Assigned task: The result should be an exact copy of only the lines from the one with "Solution: By the" through the last line of the data below, with pictures omitted.

[Given data — start]

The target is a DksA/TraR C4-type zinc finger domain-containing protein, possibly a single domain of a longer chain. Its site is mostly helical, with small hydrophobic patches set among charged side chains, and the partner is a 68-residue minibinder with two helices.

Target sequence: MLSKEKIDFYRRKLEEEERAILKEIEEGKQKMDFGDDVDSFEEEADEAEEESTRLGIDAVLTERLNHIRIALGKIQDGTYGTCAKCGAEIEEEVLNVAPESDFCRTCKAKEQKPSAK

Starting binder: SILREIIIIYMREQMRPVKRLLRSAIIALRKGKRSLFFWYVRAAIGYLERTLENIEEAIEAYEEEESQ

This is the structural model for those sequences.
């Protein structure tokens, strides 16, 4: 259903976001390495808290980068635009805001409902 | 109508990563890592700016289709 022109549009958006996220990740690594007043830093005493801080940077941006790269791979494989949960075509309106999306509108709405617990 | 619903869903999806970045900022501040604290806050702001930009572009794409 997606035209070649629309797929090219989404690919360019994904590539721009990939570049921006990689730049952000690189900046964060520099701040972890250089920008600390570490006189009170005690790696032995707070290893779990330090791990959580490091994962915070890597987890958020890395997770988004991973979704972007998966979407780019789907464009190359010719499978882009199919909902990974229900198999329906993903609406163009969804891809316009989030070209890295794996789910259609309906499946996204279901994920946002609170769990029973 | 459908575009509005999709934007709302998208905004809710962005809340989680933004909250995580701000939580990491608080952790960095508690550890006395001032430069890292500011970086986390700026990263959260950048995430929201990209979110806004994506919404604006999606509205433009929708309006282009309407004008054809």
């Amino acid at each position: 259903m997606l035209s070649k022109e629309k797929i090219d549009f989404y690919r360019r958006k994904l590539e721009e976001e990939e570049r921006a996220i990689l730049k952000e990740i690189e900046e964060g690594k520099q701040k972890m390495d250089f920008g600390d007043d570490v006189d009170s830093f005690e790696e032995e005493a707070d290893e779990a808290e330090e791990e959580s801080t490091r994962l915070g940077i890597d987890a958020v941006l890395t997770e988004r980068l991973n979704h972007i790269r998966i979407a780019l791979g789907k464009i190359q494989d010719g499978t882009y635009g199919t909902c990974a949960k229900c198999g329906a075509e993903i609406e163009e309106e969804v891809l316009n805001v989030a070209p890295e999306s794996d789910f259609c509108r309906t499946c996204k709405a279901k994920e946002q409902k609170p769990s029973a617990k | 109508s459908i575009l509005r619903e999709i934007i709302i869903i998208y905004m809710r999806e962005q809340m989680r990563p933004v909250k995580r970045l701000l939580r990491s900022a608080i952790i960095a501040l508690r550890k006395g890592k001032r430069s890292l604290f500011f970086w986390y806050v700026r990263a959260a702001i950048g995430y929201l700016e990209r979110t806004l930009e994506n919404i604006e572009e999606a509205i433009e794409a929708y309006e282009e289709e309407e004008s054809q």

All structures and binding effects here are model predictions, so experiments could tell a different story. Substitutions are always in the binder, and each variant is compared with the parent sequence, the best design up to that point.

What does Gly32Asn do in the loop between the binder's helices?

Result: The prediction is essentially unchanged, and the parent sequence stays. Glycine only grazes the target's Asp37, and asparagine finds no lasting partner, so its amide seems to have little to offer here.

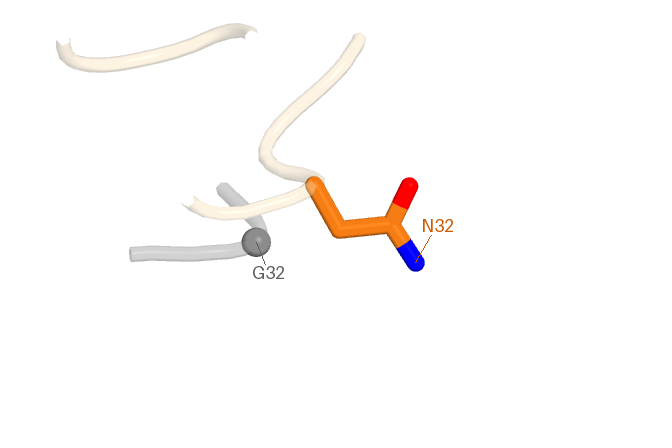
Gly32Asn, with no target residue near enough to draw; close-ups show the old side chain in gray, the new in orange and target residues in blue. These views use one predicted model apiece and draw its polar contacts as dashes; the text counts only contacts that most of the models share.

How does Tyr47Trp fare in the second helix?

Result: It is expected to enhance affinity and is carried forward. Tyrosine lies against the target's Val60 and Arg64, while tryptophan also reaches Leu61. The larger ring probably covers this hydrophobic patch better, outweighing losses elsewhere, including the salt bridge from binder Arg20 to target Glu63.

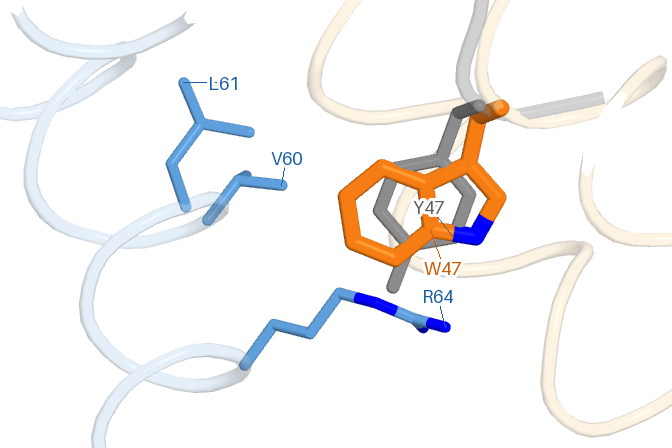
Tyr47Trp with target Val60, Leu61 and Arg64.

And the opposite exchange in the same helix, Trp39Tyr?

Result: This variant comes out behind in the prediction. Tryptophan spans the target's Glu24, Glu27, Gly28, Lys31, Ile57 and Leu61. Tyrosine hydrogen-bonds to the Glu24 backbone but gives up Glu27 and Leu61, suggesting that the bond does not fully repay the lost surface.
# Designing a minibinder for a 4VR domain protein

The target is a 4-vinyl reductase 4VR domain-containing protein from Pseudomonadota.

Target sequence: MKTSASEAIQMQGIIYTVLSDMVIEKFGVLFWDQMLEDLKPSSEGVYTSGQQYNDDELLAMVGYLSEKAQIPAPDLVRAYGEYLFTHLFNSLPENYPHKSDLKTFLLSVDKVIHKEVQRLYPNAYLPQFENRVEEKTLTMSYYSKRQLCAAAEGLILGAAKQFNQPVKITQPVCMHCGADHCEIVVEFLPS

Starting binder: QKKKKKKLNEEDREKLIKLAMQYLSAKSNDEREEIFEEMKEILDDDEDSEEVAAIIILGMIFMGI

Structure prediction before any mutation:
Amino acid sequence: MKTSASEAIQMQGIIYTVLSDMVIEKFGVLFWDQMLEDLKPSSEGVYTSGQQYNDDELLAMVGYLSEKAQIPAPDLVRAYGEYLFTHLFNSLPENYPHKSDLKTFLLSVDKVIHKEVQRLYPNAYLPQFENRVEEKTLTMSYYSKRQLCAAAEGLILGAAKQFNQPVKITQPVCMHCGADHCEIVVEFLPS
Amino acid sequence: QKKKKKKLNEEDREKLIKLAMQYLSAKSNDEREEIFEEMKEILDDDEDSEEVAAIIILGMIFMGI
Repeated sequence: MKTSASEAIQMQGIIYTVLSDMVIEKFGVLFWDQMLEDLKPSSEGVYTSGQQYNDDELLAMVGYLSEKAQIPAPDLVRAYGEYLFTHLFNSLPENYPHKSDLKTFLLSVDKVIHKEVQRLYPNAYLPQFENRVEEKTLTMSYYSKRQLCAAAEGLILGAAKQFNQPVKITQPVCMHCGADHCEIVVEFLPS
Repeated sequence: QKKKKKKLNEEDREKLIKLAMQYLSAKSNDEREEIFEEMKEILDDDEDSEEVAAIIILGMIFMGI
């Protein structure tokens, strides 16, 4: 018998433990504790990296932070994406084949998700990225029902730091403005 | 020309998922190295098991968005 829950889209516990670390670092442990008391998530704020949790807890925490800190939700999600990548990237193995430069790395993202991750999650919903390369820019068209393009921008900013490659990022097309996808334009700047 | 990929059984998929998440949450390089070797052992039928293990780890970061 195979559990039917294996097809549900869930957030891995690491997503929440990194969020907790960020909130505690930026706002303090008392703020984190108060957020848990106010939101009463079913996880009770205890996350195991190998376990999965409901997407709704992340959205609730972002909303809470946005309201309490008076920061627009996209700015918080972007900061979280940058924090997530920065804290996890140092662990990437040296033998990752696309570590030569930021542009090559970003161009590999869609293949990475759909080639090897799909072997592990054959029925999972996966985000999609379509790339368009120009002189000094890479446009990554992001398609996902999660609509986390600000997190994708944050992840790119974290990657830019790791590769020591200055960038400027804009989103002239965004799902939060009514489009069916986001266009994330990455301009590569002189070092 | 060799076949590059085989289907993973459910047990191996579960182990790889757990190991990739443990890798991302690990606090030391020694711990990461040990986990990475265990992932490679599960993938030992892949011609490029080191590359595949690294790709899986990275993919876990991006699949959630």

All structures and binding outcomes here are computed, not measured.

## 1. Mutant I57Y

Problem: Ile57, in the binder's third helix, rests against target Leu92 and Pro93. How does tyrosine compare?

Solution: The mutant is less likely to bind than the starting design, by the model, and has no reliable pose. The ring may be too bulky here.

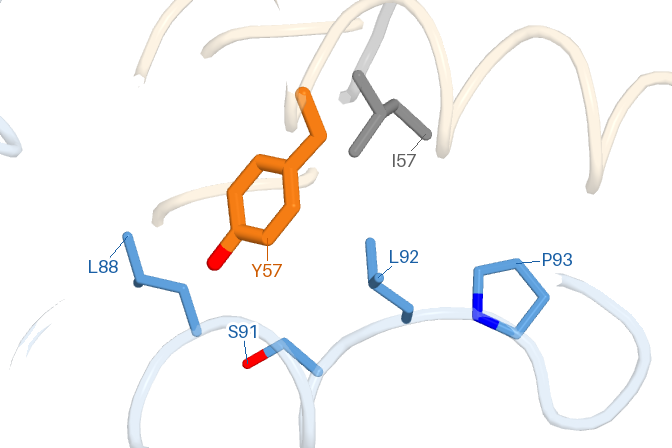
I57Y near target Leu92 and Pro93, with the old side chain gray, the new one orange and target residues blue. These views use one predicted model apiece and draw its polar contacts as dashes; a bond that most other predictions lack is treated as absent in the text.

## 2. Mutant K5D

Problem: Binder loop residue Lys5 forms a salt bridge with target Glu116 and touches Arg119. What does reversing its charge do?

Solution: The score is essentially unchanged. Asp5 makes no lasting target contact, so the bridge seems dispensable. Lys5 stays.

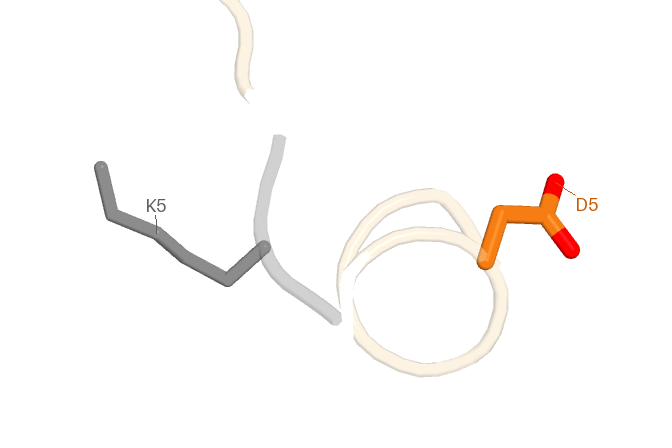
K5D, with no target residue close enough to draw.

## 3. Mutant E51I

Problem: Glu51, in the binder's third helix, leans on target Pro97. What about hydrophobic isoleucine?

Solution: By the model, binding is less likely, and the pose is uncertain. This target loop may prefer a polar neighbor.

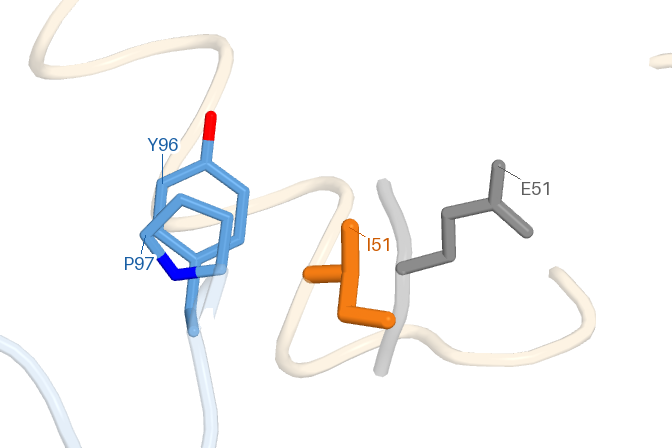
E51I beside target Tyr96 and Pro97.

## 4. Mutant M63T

[Given data — finish]

Finished task:
Solution: By the model, binding is less likely, and the pose is uncertain. This target loop may prefer a polar neighbor.

E51I beside target Tyr96 and Pro97.

## 4. Mutant M63T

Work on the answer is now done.